Lower Richland is on year-one of their new coach. Coach Daryl Page spent several of the last few years trying to do SOMETHING with the Diamond Hornets, to no avail. Coach Page is a highly respected coach and a good football mind, and he had to have felt some frustration leaving that program without having turned it around. His replacement (whose name escapes me, forgive me) has had one year in the saddle to fix something that Page couldn't do in four. For him, though 0-10 is far from acceptable, it is at least something that is understandable. But what are the expectations moving forward? Will Lower Richland be satisfied with a 1-9 season next year, just to show growth?
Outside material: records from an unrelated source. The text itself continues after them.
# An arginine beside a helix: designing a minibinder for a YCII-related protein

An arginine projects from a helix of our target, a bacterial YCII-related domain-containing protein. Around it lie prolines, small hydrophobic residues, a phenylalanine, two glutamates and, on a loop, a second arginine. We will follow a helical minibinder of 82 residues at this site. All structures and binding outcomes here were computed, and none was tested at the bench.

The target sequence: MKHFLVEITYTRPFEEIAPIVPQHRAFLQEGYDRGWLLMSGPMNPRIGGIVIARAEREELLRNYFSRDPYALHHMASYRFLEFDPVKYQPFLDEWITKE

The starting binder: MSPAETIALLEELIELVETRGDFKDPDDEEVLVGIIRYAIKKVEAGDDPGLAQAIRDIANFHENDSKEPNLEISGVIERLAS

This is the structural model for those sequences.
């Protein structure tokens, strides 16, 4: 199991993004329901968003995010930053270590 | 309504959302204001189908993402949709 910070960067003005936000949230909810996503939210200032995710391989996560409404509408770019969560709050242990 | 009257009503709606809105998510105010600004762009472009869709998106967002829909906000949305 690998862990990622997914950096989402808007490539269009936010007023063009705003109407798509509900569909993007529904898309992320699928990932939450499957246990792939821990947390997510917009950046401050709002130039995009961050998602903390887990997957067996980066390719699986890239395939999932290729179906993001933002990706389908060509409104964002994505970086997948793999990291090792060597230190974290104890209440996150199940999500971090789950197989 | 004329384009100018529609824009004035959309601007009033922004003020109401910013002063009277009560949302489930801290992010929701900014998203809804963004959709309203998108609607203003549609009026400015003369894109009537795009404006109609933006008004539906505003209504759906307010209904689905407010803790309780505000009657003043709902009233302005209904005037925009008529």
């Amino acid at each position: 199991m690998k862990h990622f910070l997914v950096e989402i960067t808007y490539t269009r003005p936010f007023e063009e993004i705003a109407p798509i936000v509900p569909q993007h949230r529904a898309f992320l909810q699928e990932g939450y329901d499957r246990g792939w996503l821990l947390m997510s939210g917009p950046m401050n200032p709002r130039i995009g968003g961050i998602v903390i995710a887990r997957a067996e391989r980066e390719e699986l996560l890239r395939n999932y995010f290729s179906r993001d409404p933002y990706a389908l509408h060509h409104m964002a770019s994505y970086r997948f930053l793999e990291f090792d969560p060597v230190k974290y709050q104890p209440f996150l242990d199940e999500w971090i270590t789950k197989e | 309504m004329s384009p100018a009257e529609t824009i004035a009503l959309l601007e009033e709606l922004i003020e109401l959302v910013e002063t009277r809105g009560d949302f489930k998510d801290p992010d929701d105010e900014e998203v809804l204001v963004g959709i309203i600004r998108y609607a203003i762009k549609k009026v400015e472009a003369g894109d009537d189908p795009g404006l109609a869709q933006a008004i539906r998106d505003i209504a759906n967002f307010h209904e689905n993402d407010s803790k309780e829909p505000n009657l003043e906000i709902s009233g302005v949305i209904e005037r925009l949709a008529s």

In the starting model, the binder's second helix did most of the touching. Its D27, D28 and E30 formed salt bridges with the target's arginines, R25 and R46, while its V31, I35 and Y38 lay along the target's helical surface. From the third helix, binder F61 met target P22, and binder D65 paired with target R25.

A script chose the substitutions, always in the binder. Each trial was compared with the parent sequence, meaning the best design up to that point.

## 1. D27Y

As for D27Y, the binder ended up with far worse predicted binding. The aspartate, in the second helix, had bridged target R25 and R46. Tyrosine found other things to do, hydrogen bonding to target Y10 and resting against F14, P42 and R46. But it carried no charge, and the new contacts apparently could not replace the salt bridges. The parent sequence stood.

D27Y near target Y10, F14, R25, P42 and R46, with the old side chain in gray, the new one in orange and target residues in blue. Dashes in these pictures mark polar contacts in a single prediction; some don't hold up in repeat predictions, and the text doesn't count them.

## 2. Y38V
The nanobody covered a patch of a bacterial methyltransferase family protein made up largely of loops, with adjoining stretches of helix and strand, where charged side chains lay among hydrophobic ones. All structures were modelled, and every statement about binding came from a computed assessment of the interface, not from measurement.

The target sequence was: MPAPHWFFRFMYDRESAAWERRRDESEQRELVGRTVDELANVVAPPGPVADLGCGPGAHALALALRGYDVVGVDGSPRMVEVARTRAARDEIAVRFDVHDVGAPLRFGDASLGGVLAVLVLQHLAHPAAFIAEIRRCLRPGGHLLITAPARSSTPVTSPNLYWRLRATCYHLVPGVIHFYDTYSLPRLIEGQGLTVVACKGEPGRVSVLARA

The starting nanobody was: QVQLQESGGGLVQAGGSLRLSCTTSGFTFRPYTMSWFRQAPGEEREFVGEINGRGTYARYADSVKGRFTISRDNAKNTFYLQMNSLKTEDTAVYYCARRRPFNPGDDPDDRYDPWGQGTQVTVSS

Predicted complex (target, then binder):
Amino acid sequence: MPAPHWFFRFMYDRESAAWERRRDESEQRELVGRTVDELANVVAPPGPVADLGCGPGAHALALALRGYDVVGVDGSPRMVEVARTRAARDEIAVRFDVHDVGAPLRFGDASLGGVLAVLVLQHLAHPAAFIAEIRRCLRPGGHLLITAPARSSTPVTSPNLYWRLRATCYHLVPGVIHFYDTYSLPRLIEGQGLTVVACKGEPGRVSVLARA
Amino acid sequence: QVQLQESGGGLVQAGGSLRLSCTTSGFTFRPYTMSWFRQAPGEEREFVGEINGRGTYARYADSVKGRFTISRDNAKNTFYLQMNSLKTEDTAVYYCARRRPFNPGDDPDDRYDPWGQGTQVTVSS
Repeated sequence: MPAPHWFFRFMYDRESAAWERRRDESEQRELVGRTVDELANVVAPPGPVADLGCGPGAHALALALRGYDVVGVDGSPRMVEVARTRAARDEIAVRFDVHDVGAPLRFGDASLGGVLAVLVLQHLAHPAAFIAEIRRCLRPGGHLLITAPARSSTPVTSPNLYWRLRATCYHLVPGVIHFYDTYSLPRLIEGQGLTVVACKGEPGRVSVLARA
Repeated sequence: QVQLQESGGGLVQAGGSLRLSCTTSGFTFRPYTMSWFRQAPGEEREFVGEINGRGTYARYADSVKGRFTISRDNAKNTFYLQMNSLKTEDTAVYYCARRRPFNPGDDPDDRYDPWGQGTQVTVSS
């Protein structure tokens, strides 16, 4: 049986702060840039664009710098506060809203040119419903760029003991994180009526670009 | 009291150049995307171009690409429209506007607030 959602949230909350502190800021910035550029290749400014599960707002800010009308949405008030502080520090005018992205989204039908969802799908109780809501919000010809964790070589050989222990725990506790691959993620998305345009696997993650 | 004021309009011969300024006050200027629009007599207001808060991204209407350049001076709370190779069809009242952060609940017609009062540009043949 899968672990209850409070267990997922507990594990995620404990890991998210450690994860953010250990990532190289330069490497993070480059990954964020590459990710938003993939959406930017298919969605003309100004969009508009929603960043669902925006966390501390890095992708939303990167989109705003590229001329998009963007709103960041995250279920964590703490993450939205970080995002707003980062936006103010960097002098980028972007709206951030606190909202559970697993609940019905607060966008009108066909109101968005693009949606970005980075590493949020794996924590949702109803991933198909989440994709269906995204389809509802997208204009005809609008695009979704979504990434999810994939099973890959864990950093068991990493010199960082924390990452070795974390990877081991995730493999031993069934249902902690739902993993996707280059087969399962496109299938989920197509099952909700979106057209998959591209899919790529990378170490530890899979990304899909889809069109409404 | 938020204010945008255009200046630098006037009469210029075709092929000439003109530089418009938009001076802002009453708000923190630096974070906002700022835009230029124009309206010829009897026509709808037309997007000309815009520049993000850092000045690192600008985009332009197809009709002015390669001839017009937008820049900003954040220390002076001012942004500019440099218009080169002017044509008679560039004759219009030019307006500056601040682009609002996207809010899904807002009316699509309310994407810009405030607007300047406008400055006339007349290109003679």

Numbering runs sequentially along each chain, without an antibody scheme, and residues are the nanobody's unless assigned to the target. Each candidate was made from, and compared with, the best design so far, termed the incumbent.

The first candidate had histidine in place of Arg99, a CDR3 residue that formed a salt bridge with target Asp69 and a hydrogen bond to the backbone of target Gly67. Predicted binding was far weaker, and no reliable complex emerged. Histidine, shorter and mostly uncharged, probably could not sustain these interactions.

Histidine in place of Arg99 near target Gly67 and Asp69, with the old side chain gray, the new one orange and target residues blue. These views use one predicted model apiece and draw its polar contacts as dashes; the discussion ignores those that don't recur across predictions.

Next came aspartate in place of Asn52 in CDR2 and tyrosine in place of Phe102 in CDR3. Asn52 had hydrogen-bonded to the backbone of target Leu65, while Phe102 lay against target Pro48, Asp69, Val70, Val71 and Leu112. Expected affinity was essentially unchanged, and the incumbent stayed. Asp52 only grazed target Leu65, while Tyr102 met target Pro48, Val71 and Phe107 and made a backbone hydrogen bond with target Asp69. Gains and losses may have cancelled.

St. James is a different monster altogether; they replaced their head coach in 2014 with Coach Robby Brown, an interim that continued on to take the job full-time. Last year, Maxpreps posted a respectable 7-3 turnaround for the Sharks. This year, 0-10. Lakewood High School hired Coach Brian Jackson as the head coach in 2015; in two years he has gone 1-9 and 0-10, respectively. In the case of St. James, a respected coach earned the job as an interim, put together a respectable 2015, and then the bottom inexplicably fell out. For Lakewood, two years has produced one victory and almost zero results.
I'm not picking on these schools or their coaches; they are simply a microcosm of programs in disrepair. They are each in 4A, each winless. From A through AAAAA ball, there are 10 total schools claiming winless resumes. For each of those schools (and, frankly, the innumerable 1-win teams that are nearly just as fruitless), how do you manage to be THAT bad? More importantly, how do you justify maintaining a coach who would allow a program to get that bad? In what situations do you justify keeping a coach, and it what alternatives do you fire that coach?
Looking for some real, intelligent, focused debate here. Feel free to agree or disagree with me here, but I ask no personal shots or "trolling." Let's try and spark some interest on this forum again, eh?